Le nom de Louis Cane est associé à Supports-surfaces. Pourtant, lors de la première exposition, Cane sera absent (refusé par Claude Viallat). Il distribuera alors un tract (daté du 23 septembre 1970 et signé également de Marc Devade et Daniel Dezeuze) dans lequel est dénoncé l’absence de cohérence du groupe, (JPEG) sa "pratique éclectique-empirique" et la nécessité de s’appuyer sur une "pratique théorique" "articulé à une théorie matérialiste" "elle-même liée à la pratique sociale : la lutte des classes" (selon la problématique de l’époque).

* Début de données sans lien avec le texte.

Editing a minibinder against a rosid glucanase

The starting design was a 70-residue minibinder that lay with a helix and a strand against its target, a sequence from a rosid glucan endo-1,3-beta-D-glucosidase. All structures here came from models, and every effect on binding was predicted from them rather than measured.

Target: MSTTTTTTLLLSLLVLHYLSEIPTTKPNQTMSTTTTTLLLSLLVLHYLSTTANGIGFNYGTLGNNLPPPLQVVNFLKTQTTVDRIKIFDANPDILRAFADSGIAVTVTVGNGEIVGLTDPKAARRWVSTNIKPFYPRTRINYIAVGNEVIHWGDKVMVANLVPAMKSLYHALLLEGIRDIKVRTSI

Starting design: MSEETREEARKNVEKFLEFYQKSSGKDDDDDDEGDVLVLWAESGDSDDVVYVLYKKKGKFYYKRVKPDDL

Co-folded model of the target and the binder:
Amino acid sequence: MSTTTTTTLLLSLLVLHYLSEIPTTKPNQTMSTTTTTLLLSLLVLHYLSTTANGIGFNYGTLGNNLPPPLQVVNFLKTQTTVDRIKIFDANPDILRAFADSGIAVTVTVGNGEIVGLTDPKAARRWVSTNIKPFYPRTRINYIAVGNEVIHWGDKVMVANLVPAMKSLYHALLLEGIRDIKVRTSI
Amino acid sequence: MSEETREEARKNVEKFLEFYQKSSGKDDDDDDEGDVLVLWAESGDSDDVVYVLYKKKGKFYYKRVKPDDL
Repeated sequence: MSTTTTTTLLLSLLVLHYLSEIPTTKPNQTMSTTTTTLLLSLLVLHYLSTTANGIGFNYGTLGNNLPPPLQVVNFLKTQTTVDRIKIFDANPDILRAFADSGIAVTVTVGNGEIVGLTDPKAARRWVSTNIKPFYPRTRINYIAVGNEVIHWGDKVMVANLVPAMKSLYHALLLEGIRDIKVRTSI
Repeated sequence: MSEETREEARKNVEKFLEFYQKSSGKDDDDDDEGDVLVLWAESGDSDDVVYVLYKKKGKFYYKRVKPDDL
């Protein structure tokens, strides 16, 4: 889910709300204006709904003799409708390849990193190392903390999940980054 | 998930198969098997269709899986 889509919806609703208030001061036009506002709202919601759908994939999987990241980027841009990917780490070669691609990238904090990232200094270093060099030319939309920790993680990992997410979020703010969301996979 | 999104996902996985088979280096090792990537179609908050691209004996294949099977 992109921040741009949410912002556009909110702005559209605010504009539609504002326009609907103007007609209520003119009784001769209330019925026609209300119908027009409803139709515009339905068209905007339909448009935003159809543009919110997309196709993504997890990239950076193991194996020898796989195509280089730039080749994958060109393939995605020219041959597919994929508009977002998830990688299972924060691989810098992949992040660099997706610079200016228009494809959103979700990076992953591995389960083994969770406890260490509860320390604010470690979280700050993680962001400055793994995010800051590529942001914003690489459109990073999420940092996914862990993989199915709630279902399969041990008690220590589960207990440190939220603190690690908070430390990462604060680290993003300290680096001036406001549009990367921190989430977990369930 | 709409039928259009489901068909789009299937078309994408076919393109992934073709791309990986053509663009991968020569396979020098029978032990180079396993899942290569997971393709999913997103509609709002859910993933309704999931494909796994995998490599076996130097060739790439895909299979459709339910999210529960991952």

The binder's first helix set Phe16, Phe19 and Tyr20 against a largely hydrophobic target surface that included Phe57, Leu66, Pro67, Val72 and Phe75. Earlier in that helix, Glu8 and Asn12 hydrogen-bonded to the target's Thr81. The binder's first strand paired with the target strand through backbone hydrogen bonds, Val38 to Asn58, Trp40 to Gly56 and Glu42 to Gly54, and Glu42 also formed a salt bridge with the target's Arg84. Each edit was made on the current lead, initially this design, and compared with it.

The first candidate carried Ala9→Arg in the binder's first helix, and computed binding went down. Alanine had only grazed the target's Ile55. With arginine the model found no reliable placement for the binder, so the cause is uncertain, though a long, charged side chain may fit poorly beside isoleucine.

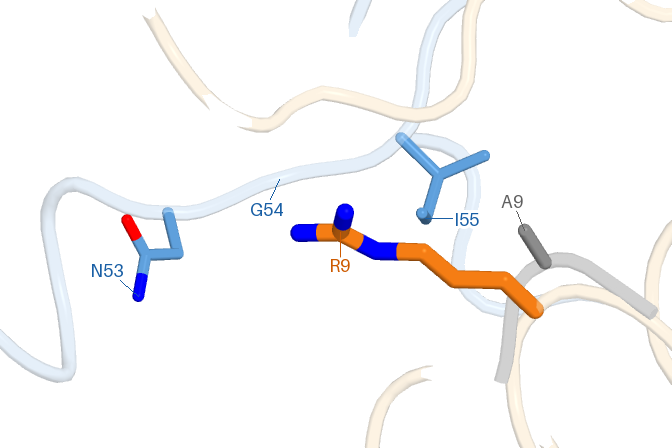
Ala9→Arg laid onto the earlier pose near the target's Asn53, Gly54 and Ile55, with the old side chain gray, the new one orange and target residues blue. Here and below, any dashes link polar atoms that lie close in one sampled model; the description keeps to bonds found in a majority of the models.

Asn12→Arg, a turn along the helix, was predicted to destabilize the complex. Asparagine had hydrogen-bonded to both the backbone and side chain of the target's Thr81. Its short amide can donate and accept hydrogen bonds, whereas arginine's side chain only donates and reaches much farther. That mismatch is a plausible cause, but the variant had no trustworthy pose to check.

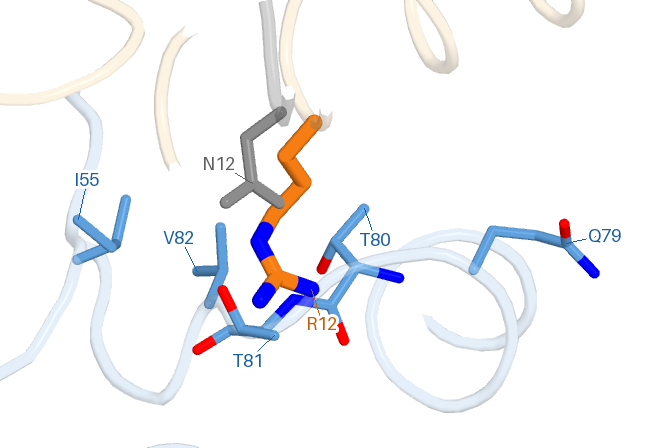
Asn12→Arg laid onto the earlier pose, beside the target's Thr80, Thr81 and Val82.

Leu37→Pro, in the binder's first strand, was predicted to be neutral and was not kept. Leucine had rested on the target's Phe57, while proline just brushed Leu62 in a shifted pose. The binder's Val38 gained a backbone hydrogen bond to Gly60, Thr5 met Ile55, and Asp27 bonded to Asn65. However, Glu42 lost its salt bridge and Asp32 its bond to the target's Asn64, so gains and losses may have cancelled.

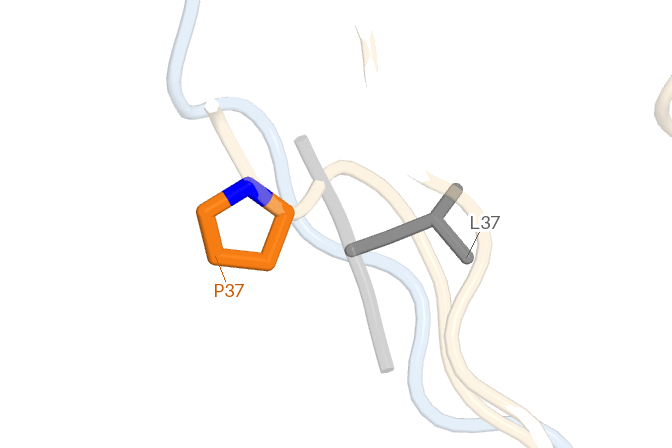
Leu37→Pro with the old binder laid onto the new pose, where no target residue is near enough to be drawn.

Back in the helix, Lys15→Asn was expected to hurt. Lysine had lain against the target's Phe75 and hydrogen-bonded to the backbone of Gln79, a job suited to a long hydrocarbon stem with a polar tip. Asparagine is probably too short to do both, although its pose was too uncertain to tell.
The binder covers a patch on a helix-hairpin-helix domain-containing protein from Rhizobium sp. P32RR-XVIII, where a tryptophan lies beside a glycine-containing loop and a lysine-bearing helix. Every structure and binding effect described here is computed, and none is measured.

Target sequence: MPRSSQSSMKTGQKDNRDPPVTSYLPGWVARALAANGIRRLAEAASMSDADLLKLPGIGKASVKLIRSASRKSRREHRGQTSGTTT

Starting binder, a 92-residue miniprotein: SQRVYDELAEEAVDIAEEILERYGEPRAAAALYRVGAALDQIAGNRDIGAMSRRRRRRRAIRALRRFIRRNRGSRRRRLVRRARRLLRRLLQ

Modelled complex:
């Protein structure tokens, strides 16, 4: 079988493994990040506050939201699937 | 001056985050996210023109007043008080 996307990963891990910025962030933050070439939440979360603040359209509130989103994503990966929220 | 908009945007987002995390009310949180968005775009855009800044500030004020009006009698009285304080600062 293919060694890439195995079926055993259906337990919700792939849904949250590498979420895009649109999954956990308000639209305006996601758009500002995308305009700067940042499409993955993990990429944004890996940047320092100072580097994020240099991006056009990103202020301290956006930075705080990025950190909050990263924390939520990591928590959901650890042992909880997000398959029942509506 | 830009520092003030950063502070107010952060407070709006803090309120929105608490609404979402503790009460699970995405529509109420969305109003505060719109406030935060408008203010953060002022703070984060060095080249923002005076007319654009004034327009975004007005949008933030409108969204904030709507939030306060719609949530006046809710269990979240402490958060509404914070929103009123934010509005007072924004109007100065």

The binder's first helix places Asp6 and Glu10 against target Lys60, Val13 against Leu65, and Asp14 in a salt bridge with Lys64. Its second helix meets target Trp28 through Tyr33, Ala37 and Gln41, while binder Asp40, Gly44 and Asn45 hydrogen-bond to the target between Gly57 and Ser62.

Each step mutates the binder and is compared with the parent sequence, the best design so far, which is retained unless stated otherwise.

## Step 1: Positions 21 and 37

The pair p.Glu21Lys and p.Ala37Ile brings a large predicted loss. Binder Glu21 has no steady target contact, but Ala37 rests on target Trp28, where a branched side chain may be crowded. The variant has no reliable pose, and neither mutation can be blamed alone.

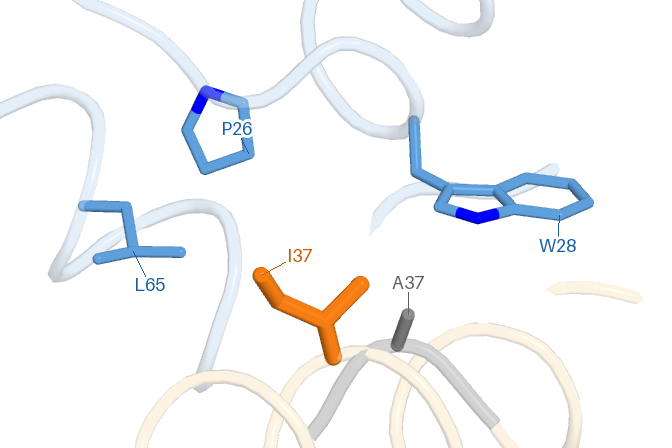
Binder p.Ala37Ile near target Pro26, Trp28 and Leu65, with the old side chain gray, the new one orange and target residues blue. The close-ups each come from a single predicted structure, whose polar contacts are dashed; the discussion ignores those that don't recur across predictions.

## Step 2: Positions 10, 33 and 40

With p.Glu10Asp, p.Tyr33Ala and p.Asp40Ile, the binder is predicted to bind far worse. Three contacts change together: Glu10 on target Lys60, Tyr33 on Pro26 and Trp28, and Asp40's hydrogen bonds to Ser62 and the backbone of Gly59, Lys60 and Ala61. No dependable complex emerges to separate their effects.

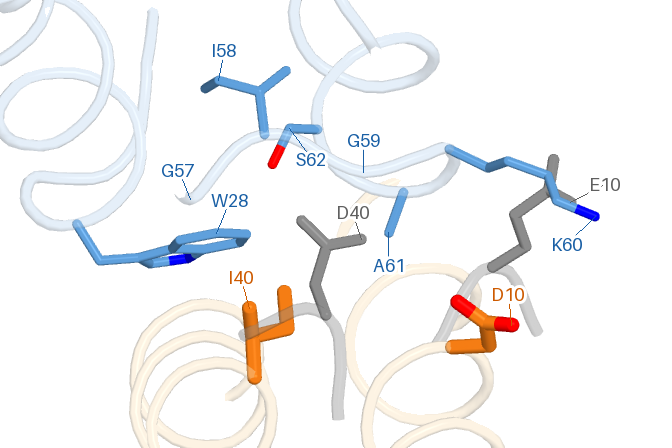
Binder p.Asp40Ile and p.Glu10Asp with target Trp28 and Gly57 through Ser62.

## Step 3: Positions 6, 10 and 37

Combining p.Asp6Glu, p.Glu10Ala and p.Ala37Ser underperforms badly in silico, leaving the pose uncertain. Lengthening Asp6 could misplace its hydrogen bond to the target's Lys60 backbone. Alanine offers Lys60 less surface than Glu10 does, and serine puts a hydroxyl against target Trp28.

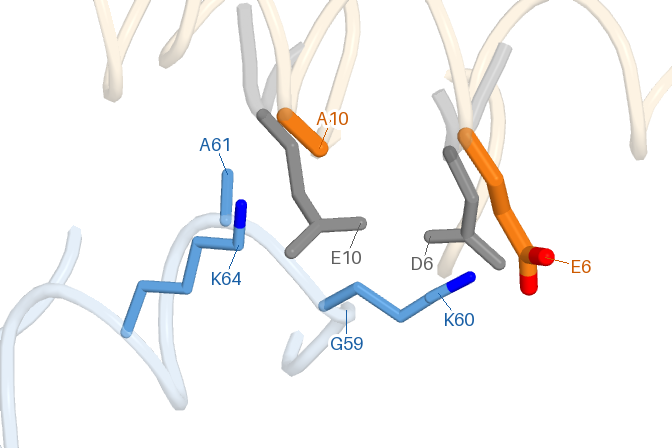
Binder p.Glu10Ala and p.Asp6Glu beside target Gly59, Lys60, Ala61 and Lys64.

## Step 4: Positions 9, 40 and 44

Quelques mois plus tard naîtra la revue PEINTURE cahiers théoriques composée au départ de Vincent Bioules, Louis Cane, Marc Devade et Daniel Dezeuze. Louis Cane en sera le Directeur de publication. La proximité avec Tel Quel et notamment Marcelin Pleynet et Philippe Sollers est alors patente. Elle ne se démentira pas pendant de longues années comme en témoignent plusieurs textes que les deux écrivains consacreront à "Louis Cane, artiste peintre".

Louis Cane (GIF)

Le théâtre de Louis Cane

Très tôt, Cane a vu simultanément grand et petit. Toiles hautes, châssis, déroulements et détails, lignes et personnages dressés bientôt dans l’espace et le peuplant par essaims, il veut maintenant de plus en plus montrer une foule n’allant nulle part, une fête, un lendemain de catastrophe porté, dirait-on, par une intensité venue de l’intérieur des corps. En somme, il a commencé par des rideaux, et puis, brusquement, il les a tirés. Qu’y avait-il derrière les plages de couleurs, les surfaces optiques ? Au-delà du support montré pour lui-même ? Quelle société ? Quelle mémoire ? Quelle mythologie ? Surprise, en effet : tout un théâtre. Tout un renouvellement de la comédie. On comprend qu’à partir de là il se soit mis à travailler sans arrêt. Finie l’époque heureuse, un peu nonchalante, de l’abstraction en peinture. Époque nécessaire, pourtant, comme une solide approche de l’architecture. Il fallait les plans, les cadres, la géométrie, un certain oubli des salles anciennes ou modernes. Et puis, de nouveau, les trois coups : c’est le moment de la scène.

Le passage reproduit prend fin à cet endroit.